● **EXERCISE DIRECTIONS**:
Down to the last line below, repeat the entries word for word and drop the pictures.

———

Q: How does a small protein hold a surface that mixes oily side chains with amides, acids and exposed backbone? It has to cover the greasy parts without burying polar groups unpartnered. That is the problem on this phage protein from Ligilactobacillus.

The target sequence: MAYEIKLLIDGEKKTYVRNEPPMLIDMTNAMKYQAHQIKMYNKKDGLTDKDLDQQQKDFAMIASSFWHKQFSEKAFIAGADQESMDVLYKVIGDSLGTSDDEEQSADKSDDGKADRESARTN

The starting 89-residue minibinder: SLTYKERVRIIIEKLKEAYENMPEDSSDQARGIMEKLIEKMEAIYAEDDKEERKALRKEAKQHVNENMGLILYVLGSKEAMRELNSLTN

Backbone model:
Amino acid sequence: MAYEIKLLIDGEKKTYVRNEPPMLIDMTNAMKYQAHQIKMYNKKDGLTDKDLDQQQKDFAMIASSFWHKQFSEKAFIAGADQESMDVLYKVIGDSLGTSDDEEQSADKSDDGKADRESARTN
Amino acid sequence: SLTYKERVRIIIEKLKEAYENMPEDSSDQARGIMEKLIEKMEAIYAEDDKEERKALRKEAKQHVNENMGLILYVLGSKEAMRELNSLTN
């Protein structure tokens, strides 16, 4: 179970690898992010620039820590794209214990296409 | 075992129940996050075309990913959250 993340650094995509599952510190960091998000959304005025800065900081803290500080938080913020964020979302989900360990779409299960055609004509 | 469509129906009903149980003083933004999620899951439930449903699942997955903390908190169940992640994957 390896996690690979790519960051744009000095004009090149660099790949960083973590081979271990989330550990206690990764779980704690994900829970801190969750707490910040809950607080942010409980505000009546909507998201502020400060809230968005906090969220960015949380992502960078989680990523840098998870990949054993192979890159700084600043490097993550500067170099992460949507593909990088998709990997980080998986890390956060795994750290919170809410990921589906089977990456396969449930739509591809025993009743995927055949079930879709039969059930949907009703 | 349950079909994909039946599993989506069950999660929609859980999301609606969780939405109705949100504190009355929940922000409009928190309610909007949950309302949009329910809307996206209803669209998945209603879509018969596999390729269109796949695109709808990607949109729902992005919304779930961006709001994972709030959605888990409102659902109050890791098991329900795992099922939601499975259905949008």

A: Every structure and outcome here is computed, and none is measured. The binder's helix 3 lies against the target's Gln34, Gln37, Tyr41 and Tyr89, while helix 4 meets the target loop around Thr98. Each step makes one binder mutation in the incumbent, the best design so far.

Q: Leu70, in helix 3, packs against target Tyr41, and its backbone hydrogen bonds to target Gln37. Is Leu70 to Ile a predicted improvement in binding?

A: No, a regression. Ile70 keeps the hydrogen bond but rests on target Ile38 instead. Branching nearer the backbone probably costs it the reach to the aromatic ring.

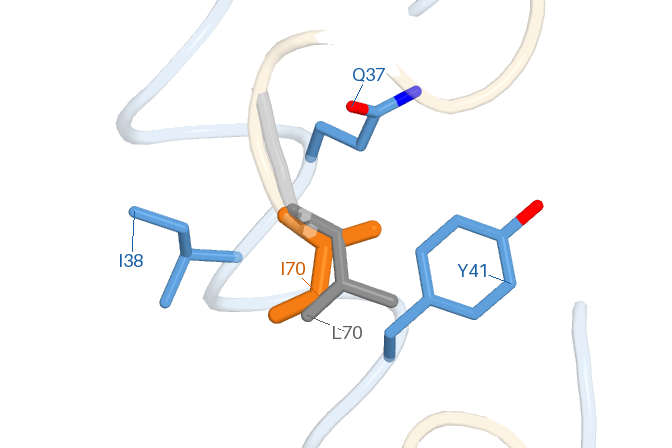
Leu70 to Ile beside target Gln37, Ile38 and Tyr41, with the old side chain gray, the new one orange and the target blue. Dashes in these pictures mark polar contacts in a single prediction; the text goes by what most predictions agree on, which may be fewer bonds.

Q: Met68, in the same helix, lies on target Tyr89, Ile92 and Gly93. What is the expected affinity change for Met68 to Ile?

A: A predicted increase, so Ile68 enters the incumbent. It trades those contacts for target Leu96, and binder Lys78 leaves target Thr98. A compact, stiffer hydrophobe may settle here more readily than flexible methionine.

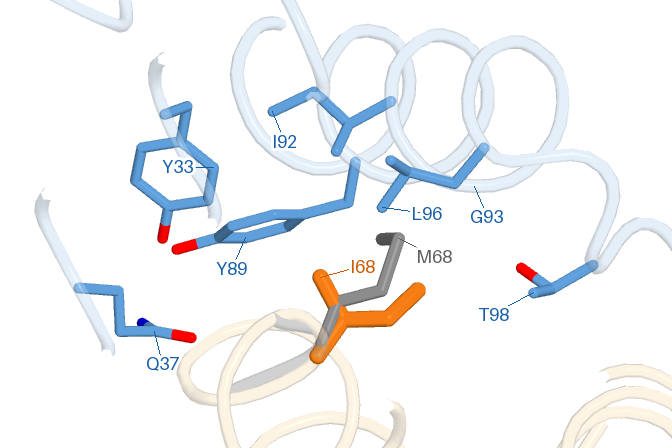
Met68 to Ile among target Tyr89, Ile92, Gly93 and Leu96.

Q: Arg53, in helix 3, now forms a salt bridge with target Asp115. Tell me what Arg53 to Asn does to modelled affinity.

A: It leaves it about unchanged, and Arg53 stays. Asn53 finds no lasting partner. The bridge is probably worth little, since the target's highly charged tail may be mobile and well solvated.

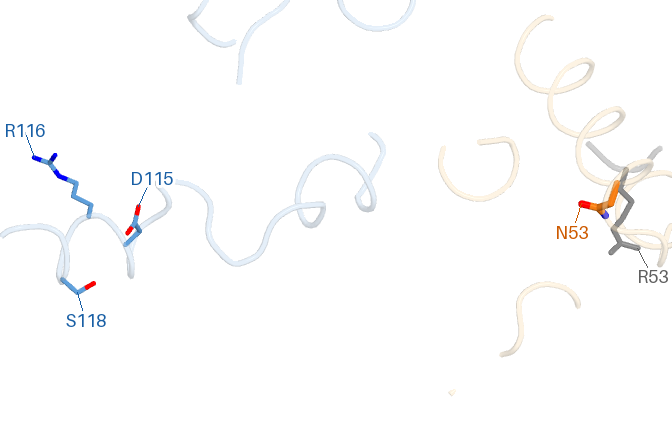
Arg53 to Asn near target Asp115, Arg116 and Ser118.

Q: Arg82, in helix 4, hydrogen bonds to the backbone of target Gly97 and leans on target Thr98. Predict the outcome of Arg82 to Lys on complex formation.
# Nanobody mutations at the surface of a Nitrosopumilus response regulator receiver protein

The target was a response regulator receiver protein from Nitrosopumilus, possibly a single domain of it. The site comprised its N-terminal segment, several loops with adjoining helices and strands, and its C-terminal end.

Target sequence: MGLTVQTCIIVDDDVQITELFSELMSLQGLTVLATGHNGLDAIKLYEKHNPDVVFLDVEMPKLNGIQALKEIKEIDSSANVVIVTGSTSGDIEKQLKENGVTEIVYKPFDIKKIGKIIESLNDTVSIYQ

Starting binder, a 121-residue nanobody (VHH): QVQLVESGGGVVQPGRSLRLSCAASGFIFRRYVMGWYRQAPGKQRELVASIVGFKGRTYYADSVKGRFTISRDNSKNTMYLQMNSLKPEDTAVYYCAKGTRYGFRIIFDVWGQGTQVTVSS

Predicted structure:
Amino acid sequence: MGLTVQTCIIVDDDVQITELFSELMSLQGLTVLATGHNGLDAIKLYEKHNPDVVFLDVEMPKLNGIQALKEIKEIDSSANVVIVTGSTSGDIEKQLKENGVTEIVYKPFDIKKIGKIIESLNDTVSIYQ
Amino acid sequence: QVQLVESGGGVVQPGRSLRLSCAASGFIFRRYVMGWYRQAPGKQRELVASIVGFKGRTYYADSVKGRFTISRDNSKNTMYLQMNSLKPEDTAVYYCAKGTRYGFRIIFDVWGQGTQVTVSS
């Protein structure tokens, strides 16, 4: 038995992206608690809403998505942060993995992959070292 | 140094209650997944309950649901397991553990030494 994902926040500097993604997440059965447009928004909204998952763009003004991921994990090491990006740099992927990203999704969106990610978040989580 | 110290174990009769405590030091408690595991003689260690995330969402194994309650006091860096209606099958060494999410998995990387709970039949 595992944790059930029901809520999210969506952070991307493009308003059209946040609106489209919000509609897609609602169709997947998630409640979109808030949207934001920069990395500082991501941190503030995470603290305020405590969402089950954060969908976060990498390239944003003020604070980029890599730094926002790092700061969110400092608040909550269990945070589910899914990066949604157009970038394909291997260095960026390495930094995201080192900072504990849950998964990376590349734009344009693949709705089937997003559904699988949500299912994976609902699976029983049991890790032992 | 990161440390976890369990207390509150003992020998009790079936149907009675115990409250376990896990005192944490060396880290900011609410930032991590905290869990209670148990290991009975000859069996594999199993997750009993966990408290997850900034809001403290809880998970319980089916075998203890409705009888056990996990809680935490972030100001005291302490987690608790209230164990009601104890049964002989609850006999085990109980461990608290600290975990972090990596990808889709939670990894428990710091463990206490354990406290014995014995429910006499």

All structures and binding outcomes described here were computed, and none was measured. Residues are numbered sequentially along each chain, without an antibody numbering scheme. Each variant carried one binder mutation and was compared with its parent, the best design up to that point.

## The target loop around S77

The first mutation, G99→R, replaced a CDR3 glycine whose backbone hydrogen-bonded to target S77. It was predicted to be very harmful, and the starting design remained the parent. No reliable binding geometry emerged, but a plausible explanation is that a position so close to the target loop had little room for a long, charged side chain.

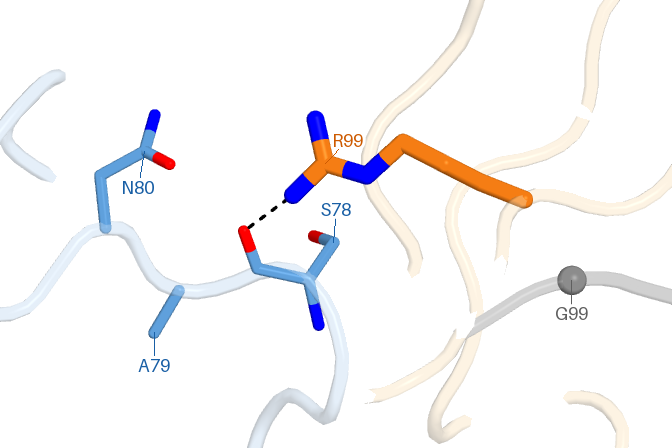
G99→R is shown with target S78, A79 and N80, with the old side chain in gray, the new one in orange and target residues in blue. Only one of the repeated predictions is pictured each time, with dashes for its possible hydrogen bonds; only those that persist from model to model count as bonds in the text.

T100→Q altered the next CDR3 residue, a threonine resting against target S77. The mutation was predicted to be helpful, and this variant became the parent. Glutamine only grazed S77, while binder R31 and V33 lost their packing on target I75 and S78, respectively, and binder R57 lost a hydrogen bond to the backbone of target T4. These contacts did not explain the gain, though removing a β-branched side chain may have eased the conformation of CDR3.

———

● **YOUR SOLUTION**:
Q: How does a small protein hold a surface that mixes oily side chains with amides, acids and exposed backbone? It has to cover the greasy parts without burying polar groups unpartnered. That is the problem on this phage protein from Ligilactobacillus.

The target sequence: MAYEIKLLIDGEKKTYVRNEPPMLIDMTNAMKYQAHQIKMYNKKDGLTDKDLDQQQKDFAMIASSFWHKQFSEKAFIAGADQESMDVLYKVIGDSLGTSDDEEQSADKSDDGKADRESARTN

The starting 89-residue minibinder: SLTYKERVRIIIEKLKEAYENMPEDSSDQARGIMEKLIEKMEAIYAEDDKEERKALRKEAKQHVNENMGLILYVLGSKEAMRELNSLTN

Backbone model:
Amino acid sequence: MAYEIKLLIDGEKKTYVRNEPPMLIDMTNAMKYQAHQIKMYNKKDGLTDKDLDQQQKDFAMIASSFWHKQFSEKAFIAGADQESMDVLYKVIGDSLGTSDDEEQSADKSDDGKADRESARTN
Amino acid sequence: SLTYKERVRIIIEKLKEAYENMPEDSSDQARGIMEKLIEKMEAIYAEDDKEERKALRKEAKQHVNENMGLILYVLGSKEAMRELNSLTN
């Protein structure tokens, strides 16, 4: 179970690898992010620039820590794209214990296409 | 075992129940996050075309990913959250 993340650094995509599952510190960091998000959304005025800065900081803290500080938080913020964020979302989900360990779409299960055609004509 | 469509129906009903149980003083933004999620899951439930449903699942997955903390908190169940992640994957 390896996690690979790519960051744009000095004009090149660099790949960083973590081979271990989330550990206690990764779980704690994900829970801190969750707490910040809950607080942010409980505000009546909507998201502020400060809230968005906090969220960015949380992502960078989680990523840098998870990949054993192979890159700084600043490097993550500067170099992460949507593909990088998709990997980080998986890390956060795994750290919170809410990921589906089977990456396969449930739509591809025993009743995927055949079930879709039969059930949907009703 | 349950079909994909039946599993989506069950999660929609859980999301609606969780939405109705949100504190009355929940922000409009928190309610909007949950309302949009329910809307996206209803669209998945209603879509018969596999390729269109796949695109709808990607949109729902992005919304779930961006709001994972709030959605888990409102659902109050890791098991329900795992099922939601499975259905949008």

A: Every structure and outcome here is computed, and none is measured. The binder's helix 3 lies against the target's Gln34, Gln37, Tyr41 and Tyr89, while helix 4 meets the target loop around Thr98. Each step makes one binder mutation in the incumbent, the best design so far.

Q: Leu70, in helix 3, packs against target Tyr41, and its backbone hydrogen bonds to target Gln37. Is Leu70 to Ile a predicted improvement in binding?

A: No, a regression. Ile70 keeps the hydrogen bond but rests on target Ile38 instead. Branching nearer the backbone probably costs it the reach to the aromatic ring.

Leu70 to Ile beside target Gln37, Ile38 and Tyr41, with the old side chain gray, the new one orange and the target blue. Dashes in these pictures mark polar contacts in a single prediction; the text goes by what most predictions agree on, which may be fewer bonds.

Q: Met68, in the same helix, lies on target Tyr89, Ile92 and Gly93. What is the expected affinity change for Met68 to Ile?

A: A predicted increase, so Ile68 enters the incumbent. It trades those contacts for target Leu96, and binder Lys78 leaves target Thr98. A compact, stiffer hydrophobe may settle here more readily than flexible methionine.

Met68 to Ile among target Tyr89, Ile92, Gly93 and Leu96.

Q: Arg53, in helix 3, now forms a salt bridge with target Asp115. Tell me what Arg53 to Asn does to modelled affinity.

A: It leaves it about unchanged, and Arg53 stays. Asn53 finds no lasting partner. The bridge is probably worth little, since the target's highly charged tail may be mobile and well solvated.

Arg53 to Asn near target Asp115, Arg116 and Ser118.

Q: Arg82, in helix 4, hydrogen bonds to the backbone of target Gly97 and leans on target Thr98. Predict the outcome of Arg82 to Lys on complex formation.
# Nanobody mutations at the surface of a Nitrosopumilus response regulator receiver protein

The target was a response regulator receiver protein from Nitrosopumilus, possibly a single domain of it. The site comprised its N-terminal segment, several loops with adjoining helices and strands, and its C-terminal end.

Target sequence: MGLTVQTCIIVDDDVQITELFSELMSLQGLTVLATGHNGLDAIKLYEKHNPDVVFLDVEMPKLNGIQALKEIKEIDSSANVVIVTGSTSGDIEKQLKENGVTEIVYKPFDIKKIGKIIESLNDTVSIYQ

Starting binder, a 121-residue nanobody (VHH): QVQLVESGGGVVQPGRSLRLSCAASGFIFRRYVMGWYRQAPGKQRELVASIVGFKGRTYYADSVKGRFTISRDNSKNTMYLQMNSLKPEDTAVYYCAKGTRYGFRIIFDVWGQGTQVTVSS

Predicted structure:
Amino acid sequence: MGLTVQTCIIVDDDVQITELFSELMSLQGLTVLATGHNGLDAIKLYEKHNPDVVFLDVEMPKLNGIQALKEIKEIDSSANVVIVTGSTSGDIEKQLKENGVTEIVYKPFDIKKIGKIIESLNDTVSIYQ
Amino acid sequence: QVQLVESGGGVVQPGRSLRLSCAASGFIFRRYVMGWYRQAPGKQRELVASIVGFKGRTYYADSVKGRFTISRDNSKNTMYLQMNSLKPEDTAVYYCAKGTRYGFRIIFDVWGQGTQVTVSS
């Protein structure tokens, strides 16, 4: 038995992206608690809403998505942060993995992959070292 | 140094209650997944309950649901397991553990030494 994902926040500097993604997440059965447009928004909204998952763009003004991921994990090491990006740099992927990203999704969106990610978040989580 | 110290174990009769405590030091408690595991003689260690995330969402194994309650006091860096209606099958060494999410998995990387709970039949 595992944790059930029901809520999210969506952070991307493009308003059209946040609106489209919000509609897609609602169709997947998630409640979109808030949207934001920069990395500082991501941190503030995470603290305020405590969402089950954060969908976060990498390239944003003020604070980029890599730094926002790092700061969110400092608040909550269990945070589910899914990066949604157009970038394909291997260095960026390495930094995201080192900072504990849950998964990376590349734009344009693949709705089937997003559904699988949500299912994976609902699976029983049991890790032992 | 990161440390976890369990207390509150003992020998009790079936149907009675115990409250376990896990005192944490060396880290900011609410930032991590905290869990209670148990290991009975000859069996594999199993997750009993966990408290997850900034809001403290809880998970319980089916075998203890409705009888056990996990809680935490972030100001005291302490987690608790209230164990009601104890049964002989609850006999085990109980461990608290600290975990972090990596990808889709939670990894428990710091463990206490354990406290014995014995429910006499």

All structures and binding outcomes described here were computed, and none was measured. Residues are numbered sequentially along each chain, without an antibody numbering scheme. Each variant carried one binder mutation and was compared with its parent, the best design up to that point.

## The target loop around S77

The first mutation, G99→R, replaced a CDR3 glycine whose backbone hydrogen-bonded to target S77. It was predicted to be very harmful, and the starting design remained the parent. No reliable binding geometry emerged, but a plausible explanation is that a position so close to the target loop had little room for a long, charged side chain.

G99→R is shown with target S78, A79 and N80, with the old side chain in gray, the new one in orange and target residues in blue. Only one of the repeated predictions is pictured each time, with dashes for its possible hydrogen bonds; only those that persist from model to model count as bonds in the text.

T100→Q altered the next CDR3 residue, a threonine resting against target S77. The mutation was predicted to be helpful, and this variant became the parent. Glutamine only grazed S77, while binder R31 and V33 lost their packing on target I75 and S78, respectively, and binder R57 lost a hydrogen bond to the backbone of target T4. These contacts did not explain the gain, though removing a β-branched side chain may have eased the conformation of CDR3.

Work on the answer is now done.